今日は熊本に3軒も残っている漱石旧居を紹介したい。
漱石は引っ越し魔だった。なんと熊本で5回も引っ越している。今でも残るのが3番目、5番目、6番目に住んだ家である。漱石が熊本にいたのは明治29年(1894年)から4年間なので、いずれも築120年以上の歴史的建造物。それだけでも十分な価値あり。空襲にも水害にも熊本地震にもよくぞ耐えた。
現在見学できるのは3番目と5番目。第3旧居はもともとあった場所から2キロほど東の水前寺公園わきの住宅街の中にひっそりと残っている。
中には漱石の写真や資料が展示してある。入場無料。場所が分かりにくいせいか、訪れる人は決して多くはなさそう。
漱石は熊本に来て3ヶ月後、鏡子夫人と結婚。熊本は新婚生活を送った地である。新婚旅行は福岡。すでに開通していた汽車や人力車を使い、箱崎宮、香椎宮、太宰府天満宮など神社仏閣巡りをして、二日市温泉や船小屋温泉に宿泊している。

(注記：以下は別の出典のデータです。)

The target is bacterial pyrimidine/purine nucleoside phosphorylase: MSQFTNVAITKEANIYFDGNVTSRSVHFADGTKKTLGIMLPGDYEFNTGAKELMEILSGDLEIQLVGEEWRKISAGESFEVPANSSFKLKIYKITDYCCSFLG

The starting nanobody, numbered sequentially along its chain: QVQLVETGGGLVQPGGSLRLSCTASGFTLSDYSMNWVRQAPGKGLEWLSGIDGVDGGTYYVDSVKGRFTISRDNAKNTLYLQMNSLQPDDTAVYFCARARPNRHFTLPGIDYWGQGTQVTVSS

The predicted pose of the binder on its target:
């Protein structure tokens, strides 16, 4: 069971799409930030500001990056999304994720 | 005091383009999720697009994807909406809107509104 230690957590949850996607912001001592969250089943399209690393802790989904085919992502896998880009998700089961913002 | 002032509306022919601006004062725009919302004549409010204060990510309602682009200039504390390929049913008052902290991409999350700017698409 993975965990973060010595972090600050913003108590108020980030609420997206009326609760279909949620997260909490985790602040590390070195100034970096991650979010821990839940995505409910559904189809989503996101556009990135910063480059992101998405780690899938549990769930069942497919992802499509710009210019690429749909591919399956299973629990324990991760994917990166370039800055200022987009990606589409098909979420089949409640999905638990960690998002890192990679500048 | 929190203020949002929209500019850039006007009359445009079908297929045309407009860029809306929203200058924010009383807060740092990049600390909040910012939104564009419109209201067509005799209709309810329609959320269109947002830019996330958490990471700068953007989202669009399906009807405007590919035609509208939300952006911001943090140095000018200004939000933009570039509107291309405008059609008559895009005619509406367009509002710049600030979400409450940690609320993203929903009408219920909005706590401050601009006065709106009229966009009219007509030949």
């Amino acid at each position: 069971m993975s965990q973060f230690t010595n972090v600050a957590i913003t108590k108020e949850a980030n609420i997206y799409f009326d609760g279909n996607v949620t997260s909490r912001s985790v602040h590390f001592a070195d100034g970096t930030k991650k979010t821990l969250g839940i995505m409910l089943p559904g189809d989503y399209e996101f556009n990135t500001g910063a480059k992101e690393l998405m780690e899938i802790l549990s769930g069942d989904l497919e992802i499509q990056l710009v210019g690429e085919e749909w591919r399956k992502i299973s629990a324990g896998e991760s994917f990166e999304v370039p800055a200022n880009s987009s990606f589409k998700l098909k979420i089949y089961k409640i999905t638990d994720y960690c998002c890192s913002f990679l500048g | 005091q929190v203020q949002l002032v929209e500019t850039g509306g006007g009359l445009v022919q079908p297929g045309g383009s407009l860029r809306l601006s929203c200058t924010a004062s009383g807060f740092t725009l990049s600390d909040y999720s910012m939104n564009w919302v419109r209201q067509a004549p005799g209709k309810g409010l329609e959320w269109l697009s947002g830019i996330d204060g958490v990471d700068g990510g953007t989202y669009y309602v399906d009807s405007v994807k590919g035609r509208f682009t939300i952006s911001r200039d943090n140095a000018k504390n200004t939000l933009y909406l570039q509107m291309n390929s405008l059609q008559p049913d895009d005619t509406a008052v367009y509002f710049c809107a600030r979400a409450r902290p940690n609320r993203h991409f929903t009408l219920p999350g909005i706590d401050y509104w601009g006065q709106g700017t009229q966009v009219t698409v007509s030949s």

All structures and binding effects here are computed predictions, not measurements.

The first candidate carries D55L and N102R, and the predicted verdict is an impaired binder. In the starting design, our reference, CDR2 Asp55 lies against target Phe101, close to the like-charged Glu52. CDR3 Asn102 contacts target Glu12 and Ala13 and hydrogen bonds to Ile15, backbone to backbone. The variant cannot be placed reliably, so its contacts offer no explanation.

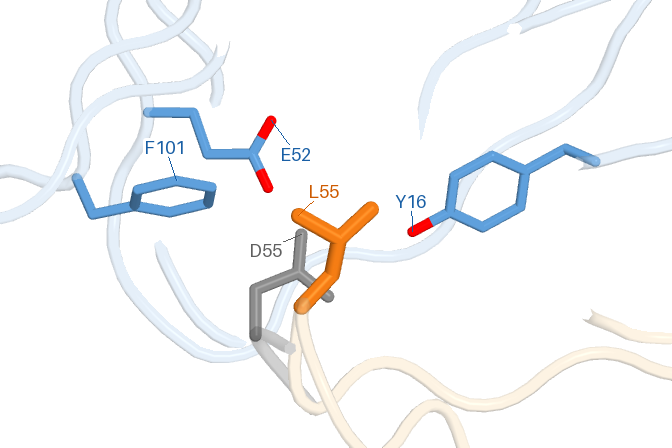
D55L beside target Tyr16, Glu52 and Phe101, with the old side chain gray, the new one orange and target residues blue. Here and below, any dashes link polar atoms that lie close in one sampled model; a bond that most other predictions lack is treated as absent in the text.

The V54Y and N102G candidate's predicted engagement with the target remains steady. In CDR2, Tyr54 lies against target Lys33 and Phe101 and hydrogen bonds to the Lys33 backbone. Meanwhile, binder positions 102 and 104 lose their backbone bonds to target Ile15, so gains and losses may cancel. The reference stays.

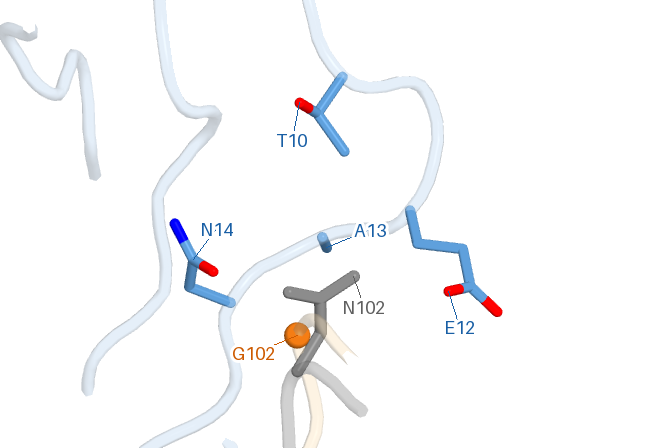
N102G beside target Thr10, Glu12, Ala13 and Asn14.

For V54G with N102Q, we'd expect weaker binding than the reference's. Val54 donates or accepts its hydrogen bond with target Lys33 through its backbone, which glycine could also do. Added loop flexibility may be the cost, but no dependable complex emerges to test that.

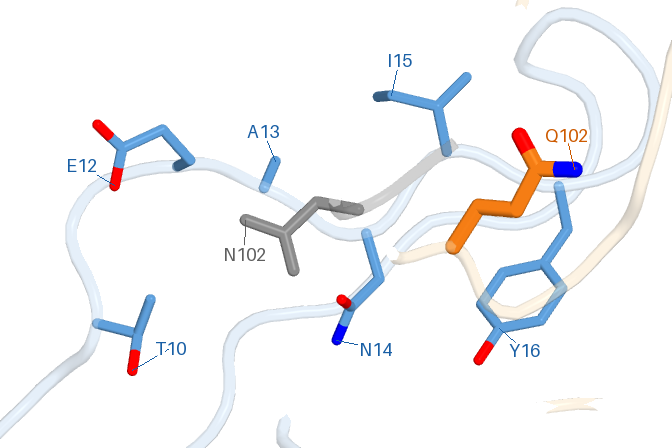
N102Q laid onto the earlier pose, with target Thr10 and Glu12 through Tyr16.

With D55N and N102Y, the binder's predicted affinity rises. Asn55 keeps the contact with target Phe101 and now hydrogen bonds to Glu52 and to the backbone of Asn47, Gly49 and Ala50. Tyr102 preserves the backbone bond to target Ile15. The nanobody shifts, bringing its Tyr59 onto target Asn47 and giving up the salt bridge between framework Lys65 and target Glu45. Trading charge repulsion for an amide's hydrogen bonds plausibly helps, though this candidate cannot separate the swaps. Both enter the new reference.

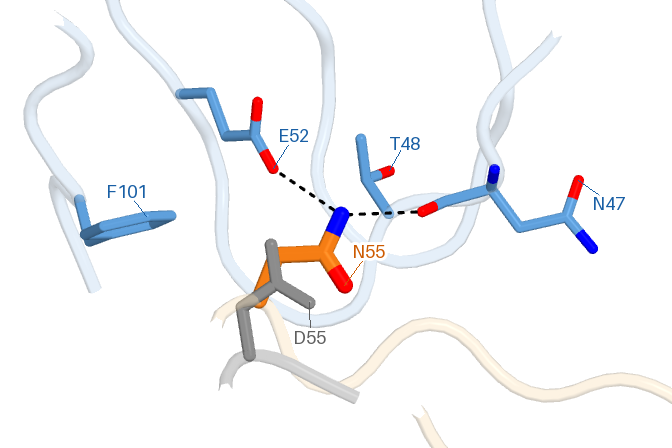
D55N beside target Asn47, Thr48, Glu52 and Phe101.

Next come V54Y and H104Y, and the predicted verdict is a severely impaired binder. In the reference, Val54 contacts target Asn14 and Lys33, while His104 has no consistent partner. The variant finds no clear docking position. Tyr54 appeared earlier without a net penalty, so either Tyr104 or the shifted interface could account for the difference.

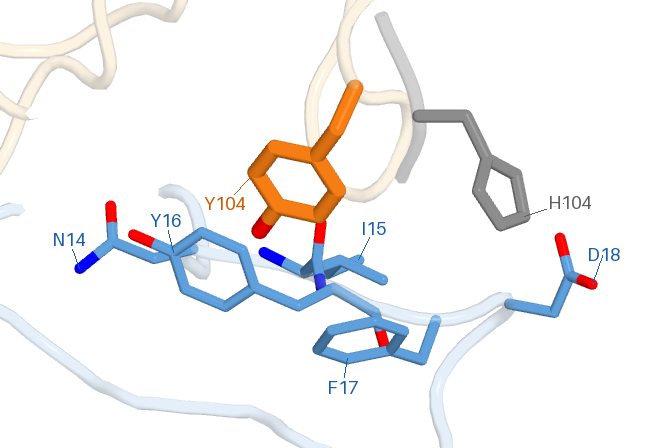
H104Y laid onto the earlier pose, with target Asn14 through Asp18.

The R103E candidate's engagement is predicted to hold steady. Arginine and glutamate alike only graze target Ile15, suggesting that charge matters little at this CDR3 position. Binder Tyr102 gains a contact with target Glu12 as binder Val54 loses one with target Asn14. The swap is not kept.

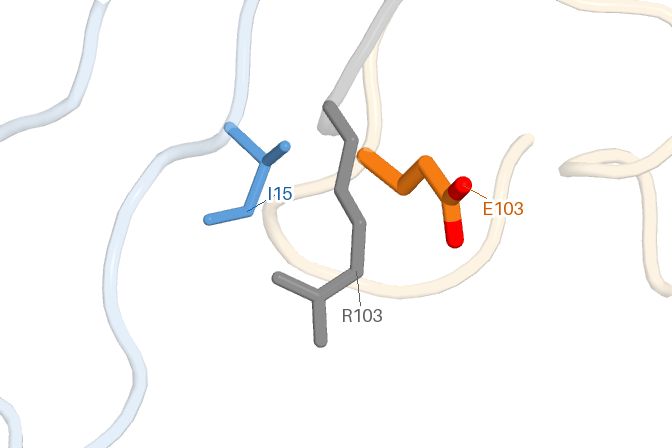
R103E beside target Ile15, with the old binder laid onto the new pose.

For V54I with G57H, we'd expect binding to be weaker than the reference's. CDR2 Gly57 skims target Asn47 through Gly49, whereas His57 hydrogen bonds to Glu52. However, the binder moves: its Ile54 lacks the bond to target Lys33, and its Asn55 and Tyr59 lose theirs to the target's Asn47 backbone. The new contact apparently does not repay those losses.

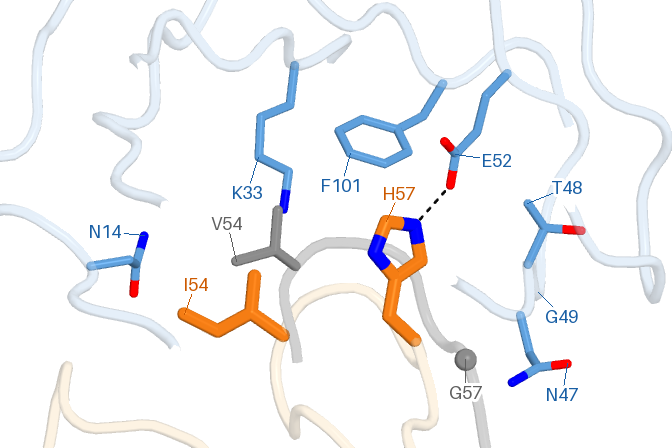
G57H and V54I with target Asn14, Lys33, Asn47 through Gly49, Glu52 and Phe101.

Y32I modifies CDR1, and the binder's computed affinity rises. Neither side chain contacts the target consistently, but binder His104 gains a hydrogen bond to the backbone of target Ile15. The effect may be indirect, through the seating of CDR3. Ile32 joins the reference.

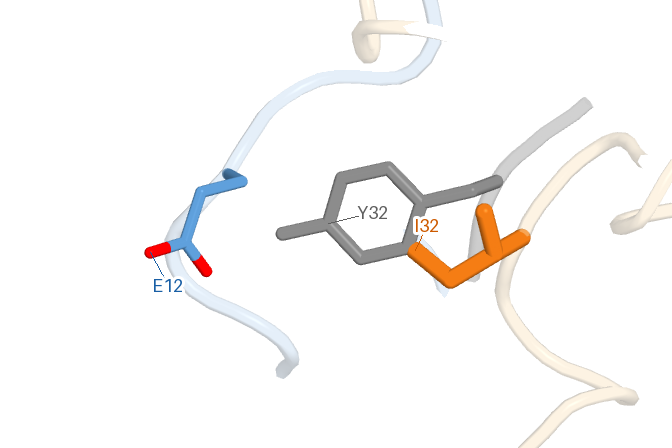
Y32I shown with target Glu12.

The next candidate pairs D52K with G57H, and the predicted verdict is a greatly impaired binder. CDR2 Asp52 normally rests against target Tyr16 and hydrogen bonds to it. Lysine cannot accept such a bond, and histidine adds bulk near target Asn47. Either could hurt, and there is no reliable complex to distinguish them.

いい家の出である鏡子夫人(漱石もまあまあの家の出だが)は風呂場の不衛生さに閉口したことを後年、関係者に語っている。鏡子夫人は熊本時代、精神的に不安定だったようで、自宅近く(この家は残っていない)の白川で入水自殺を図るが、漁師に助けられる。気難し屋の漱石と暮らすのも大変だったことだろう。その辺りのことは鏡子夫人の語りをまとめた「漱石の思い出」を読むとよく分かる。
熊本時代の漱石は、当時の人としては珍しく、たくさんの旅をしている。新婚旅行のほかにも、同僚と何度となく温泉旅行にも行っている。軍事演習を兼ねた五高の修学旅行では、天草から島原半島を巡ったり、県北の菊池方面に行ったり。旅先で現地の顔役たちが出迎えてくれた様子が、五高記念館(熊本大学内にあるが、地震被災で修復中)の資料に書かれている。
「草枕」「二百十日」は、熊本時代の旅を題材に後年書いた小説。ただ「坊っちゃん」に比べて難解なので、熊本=漱石とアピールするに至らなかったようだ。
上の写真は第5旧居。ここは熊本地震で一部被災して改修中だ。旧城下町の一角に残り、漱石の旧居としては熊本で一番有名である。ここで長女筆子が生まれ、最も長い期間暮らしている。
漱石はこの時代、まだ小説は書いていないが、友人正岡子規の影響で始めた俳句は熱心に取り組んでいる。俳人漱石への評価は様々であり、散文の評価がずっと高いようだが、有名な句もたくさん作っている。
菫ほどな小さき人に生まれたし
熊本時代の作品で私が一番推すのがこの作品。おそらくこの句を好きな人は結構多いのではないか。
上の写真は第6旧居。藤崎八幡宮近くの住宅街にある。中は見学できないが、標柱はしっかりと立ててある。新築の家だったらしく、漱石が最初の入居家族だったようだ。数ヶ月住んだ頃、ロンドン留学を命じられ、熊本を離れた。